[18F]FLT - A new stem cell label for in vivo tracking with positron emission tomography

Objectives Because of their extended differentiation capacity, mesenchymal stem cells (MSCs) have gained great interest in the field of regenerative medicine. For the development of therapeutic strategies, more knowledge on their in vivo fate is required. So far, MSCs were mainly labeled for that purpose with iron particles for MR imaging or with [18F]FDG for PET imaging. In case of brain applications, however, [18F]FDG is critical as a MSC label. This is due to the risk of image contrast lost in case of instability of the labeling. 3’-deoxy-3’-18F-fluorothymidine ([18F]FLT) might be an alternative. Thus, this project was initiated to, prior to testing [18F]FLT-labeled MSCs in a large animal stroke model, investigating the cellular uptake, vitality and binding of [18F]FLT by MSCs in vitro.

Methods Adult ovine mononuclear MSCs were used to investigate [18F]FLT uptake kinetics and cell toxicity over time (0-120 min) in relation to tracer dose (0.1-100 MBq). 200,000 cells were seeded over time in 2 ml 37°C PBS per well in a 12-well plate.

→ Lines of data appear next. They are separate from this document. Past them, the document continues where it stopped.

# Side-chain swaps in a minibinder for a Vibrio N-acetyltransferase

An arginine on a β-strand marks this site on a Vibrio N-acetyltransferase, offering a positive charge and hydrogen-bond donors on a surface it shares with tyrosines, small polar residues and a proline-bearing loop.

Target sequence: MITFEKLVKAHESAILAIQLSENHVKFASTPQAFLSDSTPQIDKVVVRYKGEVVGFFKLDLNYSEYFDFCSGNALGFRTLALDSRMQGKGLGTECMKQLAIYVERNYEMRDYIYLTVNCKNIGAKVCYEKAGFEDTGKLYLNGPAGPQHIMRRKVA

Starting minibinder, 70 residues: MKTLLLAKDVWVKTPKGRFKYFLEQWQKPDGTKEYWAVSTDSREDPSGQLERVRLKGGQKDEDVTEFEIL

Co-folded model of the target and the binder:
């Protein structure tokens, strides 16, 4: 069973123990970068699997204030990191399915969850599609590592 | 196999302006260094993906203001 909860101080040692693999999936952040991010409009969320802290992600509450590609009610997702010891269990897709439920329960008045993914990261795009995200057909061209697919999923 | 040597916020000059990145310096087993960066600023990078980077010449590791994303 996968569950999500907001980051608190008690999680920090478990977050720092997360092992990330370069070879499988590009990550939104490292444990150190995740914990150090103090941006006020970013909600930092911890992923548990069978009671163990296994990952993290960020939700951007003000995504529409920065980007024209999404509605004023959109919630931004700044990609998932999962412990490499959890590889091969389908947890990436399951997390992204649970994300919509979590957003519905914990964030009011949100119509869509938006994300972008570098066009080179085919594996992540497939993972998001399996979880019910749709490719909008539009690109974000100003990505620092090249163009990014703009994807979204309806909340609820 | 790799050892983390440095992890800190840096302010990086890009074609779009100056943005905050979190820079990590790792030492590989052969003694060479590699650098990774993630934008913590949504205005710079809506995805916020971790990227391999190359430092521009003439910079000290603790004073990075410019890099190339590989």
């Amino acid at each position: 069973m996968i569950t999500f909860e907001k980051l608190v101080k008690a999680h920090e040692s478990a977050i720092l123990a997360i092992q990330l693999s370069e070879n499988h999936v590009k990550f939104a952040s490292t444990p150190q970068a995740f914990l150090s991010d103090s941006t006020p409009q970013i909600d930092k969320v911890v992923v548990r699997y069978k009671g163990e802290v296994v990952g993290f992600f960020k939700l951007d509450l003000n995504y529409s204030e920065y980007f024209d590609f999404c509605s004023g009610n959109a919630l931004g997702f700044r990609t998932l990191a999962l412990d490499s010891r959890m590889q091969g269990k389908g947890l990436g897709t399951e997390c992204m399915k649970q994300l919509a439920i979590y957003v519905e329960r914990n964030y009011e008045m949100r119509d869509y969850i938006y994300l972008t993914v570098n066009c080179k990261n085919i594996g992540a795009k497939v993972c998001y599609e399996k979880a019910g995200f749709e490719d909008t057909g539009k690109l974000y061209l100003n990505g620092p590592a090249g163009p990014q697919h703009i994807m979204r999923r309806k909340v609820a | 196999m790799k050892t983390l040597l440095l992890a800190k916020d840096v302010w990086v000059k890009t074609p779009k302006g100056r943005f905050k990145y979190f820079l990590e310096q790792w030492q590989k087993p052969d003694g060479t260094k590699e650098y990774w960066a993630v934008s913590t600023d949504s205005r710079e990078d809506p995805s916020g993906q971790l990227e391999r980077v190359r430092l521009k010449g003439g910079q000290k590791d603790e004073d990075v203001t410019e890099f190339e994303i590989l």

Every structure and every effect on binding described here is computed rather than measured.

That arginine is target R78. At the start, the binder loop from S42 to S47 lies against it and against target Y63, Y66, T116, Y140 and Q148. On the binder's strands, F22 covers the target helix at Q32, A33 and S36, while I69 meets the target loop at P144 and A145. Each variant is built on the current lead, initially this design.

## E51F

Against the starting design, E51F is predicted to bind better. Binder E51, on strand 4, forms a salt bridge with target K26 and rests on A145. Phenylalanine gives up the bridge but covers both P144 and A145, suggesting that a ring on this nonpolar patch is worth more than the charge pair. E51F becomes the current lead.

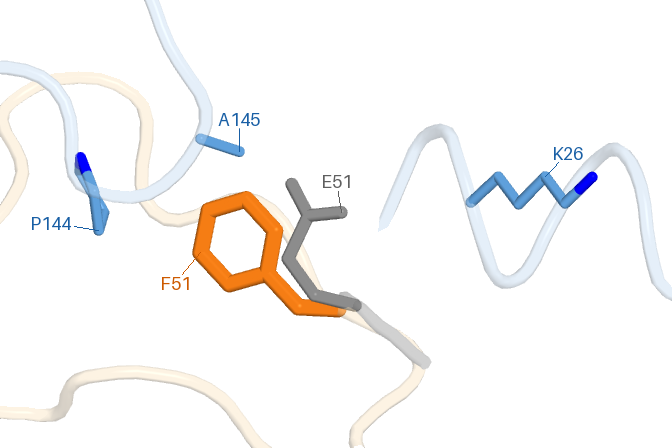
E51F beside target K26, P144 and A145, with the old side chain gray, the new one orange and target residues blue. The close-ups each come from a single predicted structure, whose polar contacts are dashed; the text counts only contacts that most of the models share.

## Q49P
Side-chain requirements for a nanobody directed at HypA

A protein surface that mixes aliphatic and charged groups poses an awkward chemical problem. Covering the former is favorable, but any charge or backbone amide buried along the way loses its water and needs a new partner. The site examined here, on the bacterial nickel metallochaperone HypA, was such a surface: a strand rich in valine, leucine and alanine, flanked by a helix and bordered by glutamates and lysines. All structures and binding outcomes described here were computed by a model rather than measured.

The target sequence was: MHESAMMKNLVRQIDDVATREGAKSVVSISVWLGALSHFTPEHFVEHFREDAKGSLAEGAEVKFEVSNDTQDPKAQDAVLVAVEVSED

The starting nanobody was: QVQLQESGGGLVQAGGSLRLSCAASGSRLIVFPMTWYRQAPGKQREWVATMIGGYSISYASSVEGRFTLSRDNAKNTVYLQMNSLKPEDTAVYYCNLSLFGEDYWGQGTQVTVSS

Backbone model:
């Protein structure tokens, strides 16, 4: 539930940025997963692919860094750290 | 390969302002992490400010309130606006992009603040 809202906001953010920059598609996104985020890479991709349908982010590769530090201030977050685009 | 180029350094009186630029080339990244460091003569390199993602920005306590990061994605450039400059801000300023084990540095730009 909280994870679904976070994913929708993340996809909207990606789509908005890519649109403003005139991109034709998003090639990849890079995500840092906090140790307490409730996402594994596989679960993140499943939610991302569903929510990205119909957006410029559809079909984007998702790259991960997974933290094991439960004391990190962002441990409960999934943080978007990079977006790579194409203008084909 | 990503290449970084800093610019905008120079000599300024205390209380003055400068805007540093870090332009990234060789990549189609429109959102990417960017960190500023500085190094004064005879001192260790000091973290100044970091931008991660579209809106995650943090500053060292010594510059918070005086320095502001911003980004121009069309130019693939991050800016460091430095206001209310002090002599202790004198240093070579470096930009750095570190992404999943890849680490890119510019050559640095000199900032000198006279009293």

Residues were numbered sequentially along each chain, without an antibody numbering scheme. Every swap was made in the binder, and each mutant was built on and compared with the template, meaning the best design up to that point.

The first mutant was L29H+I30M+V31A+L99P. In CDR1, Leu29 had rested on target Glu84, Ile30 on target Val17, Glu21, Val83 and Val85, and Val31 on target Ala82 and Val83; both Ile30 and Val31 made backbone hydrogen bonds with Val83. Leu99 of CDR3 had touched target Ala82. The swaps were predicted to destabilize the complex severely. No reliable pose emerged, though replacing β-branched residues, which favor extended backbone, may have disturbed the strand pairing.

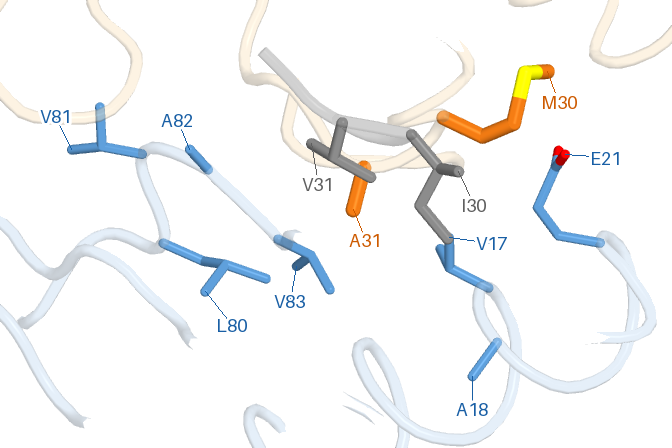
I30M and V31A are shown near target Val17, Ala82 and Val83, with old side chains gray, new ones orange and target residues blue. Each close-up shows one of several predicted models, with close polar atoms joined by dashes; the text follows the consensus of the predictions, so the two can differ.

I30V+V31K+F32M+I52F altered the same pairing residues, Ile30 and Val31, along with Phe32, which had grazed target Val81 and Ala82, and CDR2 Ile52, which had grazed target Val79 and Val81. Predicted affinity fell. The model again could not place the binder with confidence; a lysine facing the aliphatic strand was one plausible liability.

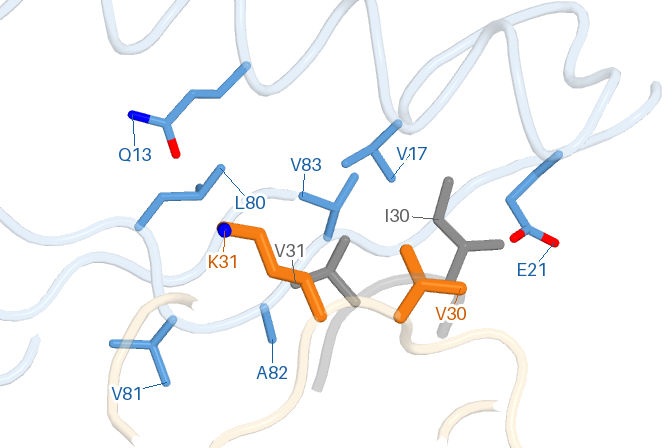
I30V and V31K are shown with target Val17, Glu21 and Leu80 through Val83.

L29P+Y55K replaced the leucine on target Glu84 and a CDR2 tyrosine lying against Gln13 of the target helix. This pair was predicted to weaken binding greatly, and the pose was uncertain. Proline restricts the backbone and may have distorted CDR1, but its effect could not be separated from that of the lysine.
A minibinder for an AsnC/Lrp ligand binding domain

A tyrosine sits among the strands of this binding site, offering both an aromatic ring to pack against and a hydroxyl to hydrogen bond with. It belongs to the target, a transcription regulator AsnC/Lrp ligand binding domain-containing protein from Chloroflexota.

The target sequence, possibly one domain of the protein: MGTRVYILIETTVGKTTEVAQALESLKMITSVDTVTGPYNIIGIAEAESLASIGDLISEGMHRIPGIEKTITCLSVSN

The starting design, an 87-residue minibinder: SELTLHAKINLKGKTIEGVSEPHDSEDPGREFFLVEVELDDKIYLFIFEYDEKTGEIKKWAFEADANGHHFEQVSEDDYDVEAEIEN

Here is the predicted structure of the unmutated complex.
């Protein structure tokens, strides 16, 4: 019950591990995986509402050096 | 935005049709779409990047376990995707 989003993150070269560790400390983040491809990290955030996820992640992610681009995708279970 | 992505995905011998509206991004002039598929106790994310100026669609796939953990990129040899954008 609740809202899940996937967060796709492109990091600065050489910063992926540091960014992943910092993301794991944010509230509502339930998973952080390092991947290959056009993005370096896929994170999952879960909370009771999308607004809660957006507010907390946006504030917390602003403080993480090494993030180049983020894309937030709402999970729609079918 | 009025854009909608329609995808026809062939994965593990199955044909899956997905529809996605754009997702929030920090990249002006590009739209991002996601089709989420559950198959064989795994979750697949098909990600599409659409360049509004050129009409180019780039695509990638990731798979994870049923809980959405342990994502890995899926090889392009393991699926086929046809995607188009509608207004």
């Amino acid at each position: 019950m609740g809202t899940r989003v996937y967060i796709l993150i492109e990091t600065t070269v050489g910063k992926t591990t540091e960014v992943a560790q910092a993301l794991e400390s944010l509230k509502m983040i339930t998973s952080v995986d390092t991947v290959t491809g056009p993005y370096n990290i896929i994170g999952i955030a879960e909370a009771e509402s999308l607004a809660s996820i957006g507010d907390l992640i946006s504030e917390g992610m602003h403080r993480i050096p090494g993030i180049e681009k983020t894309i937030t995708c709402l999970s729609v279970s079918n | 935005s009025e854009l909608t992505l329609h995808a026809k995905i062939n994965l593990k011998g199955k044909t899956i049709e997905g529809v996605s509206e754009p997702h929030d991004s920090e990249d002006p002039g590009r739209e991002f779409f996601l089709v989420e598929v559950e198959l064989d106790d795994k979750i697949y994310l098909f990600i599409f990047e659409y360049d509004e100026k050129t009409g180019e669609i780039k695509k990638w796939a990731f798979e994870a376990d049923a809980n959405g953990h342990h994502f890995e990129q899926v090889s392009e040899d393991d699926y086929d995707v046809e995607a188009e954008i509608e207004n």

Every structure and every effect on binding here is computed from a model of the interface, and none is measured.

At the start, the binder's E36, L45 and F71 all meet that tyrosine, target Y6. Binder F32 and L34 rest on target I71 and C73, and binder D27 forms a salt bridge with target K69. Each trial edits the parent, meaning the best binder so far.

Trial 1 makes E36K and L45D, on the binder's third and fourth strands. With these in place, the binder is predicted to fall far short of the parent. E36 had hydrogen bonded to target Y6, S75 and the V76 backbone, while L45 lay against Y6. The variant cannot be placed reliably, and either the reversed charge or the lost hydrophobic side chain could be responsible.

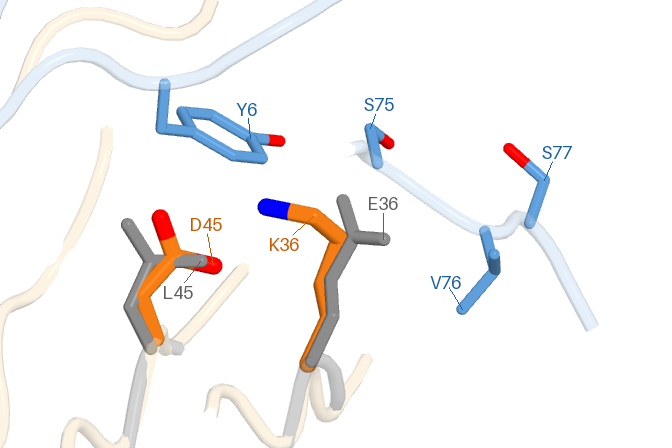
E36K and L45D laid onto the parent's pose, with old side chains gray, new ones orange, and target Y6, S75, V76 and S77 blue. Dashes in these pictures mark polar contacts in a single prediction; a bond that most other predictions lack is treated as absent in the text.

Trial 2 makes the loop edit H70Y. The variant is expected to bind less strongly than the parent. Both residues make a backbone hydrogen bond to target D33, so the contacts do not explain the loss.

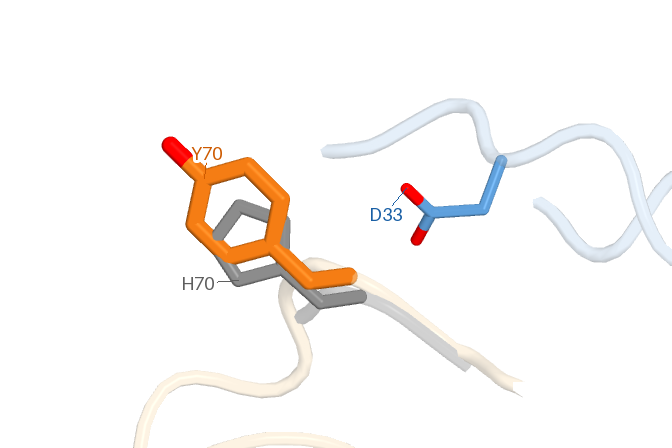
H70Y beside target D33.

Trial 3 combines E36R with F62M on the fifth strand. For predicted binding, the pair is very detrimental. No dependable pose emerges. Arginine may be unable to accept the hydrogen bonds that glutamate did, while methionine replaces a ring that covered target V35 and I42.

Cell viability and the amount of tracer uptake after labeling were evaluated using Trypan Blue reagent and Gammacounter, respectively.

Results [18F]FLT uptake by the MSCs increased up to 60min incubation time to 0.34%ID/10,000 cells, followed by a plateau of the labeling signal up to 120min incubation time. 60 min after [18F]FLT labeling, approximately 70% of the cells had good cellular vitality. Increasing the concentration of [18F]FLT decreased cell vitality from 85% at 0.1 MBq to 59% at 100 MBq, which was accompanied by higher tracer elution from the cells. After 60min labeling, ~85% of the initially incorporated [18F]FLT was retained inside the MSCs, while this was the case for only 47% after 3hrs.

Conclusions In conclusion, [18F]FLT labeling of sheep MSCs is feasible. 60min incubation time with the tracer does not perturb the biologic and functional properties of adult sheep MSCs in vitro. This labeling method and optimization strategy has led to pilot studies investigating the biodistribution of [18F]FLT-labeled MSCs in mice using small-animal PET/MRI. Future studies will also determine whether [18F]FLT-labeled MSCs can be tracked over time in a large animal model to assess the therapeutic potential of MSCs after stroke.